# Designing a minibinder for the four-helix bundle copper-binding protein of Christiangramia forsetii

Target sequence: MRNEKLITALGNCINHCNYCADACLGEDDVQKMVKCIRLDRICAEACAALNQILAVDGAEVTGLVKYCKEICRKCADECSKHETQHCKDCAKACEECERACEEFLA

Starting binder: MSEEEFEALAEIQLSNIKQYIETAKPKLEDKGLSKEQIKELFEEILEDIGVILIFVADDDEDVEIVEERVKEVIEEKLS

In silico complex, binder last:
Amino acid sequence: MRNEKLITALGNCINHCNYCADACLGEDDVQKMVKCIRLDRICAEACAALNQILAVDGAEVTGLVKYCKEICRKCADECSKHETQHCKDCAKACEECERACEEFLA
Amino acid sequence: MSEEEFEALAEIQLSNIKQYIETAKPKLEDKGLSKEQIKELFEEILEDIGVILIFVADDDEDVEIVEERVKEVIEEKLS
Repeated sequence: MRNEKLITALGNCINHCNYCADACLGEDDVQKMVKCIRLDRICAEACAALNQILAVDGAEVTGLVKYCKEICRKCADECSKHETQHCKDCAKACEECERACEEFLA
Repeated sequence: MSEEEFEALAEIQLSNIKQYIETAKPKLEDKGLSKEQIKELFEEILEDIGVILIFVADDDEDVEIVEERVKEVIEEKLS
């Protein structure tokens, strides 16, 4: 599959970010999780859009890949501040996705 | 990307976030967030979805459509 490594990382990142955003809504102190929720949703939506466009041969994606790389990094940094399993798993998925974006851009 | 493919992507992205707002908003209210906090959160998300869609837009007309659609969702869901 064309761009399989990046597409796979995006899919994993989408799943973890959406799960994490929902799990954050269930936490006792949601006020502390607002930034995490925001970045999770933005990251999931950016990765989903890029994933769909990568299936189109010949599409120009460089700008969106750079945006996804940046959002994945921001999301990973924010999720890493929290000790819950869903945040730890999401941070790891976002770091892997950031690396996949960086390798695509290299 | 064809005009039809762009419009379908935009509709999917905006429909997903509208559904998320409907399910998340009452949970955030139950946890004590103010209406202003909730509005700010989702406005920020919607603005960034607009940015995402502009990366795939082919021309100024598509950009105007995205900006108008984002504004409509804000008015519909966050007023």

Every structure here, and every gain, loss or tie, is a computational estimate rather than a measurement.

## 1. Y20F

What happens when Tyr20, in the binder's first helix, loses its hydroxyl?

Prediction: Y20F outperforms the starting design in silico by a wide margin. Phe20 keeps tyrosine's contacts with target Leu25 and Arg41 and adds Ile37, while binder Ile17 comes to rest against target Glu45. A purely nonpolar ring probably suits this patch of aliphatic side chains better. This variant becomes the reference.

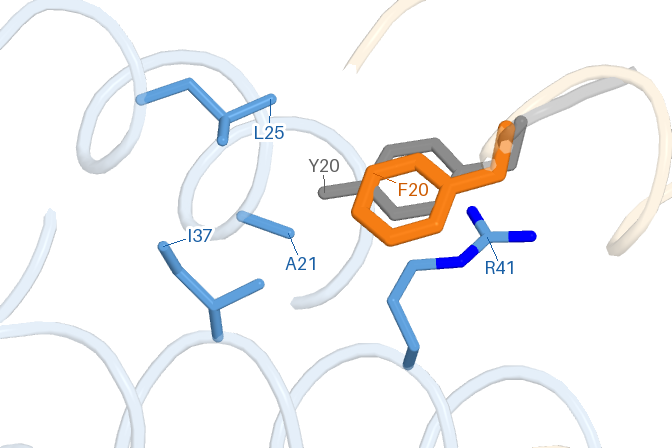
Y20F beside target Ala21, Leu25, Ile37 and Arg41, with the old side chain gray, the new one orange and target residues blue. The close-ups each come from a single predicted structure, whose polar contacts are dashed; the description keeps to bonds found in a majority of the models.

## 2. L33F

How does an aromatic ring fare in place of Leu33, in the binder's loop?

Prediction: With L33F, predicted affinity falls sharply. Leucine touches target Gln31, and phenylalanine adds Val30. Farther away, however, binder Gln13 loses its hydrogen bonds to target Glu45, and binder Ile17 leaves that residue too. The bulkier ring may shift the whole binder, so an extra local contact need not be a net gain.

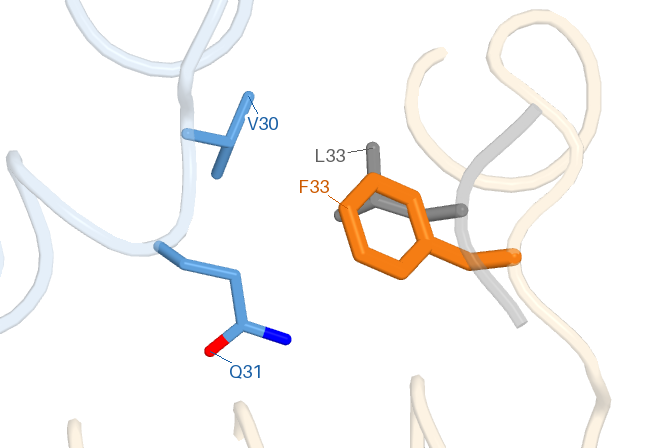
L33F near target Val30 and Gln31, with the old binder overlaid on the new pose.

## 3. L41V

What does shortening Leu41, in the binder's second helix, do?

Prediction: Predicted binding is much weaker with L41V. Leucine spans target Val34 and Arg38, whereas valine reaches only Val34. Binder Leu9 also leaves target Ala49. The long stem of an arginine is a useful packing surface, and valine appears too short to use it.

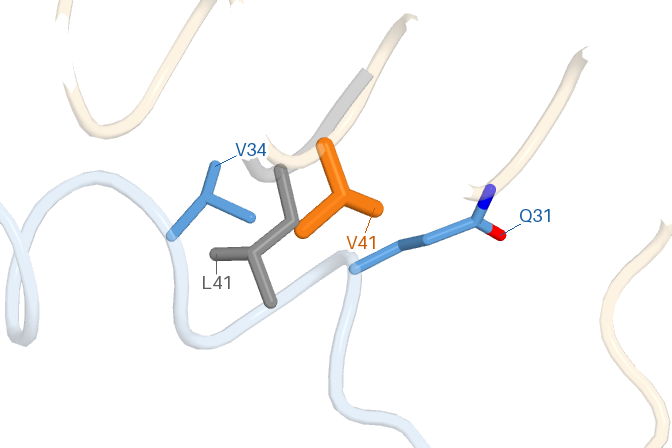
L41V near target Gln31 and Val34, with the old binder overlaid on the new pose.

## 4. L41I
--------------------------------------------------
**Aim of the exercise**.
Where does the string "Repeated" occur in the material? Copy every line where it does.

**Task answer**.
Repeated sequence: MRNEKLITALGNCINHCNYCADACLGEDDVQKMVKCIRLDRICAEACAALNQILAVDGAEVTGLVKYCKEICRKCADECSKHETQHCKDCAKACEECERACEEFLA
Repeated sequence: MSEEEFEALAEIQLSNIKQYIETAKPKLEDKGLSKEQIKELFEEILEDIGVILIFVADDDEDVEIVEERVKEVIEEKLS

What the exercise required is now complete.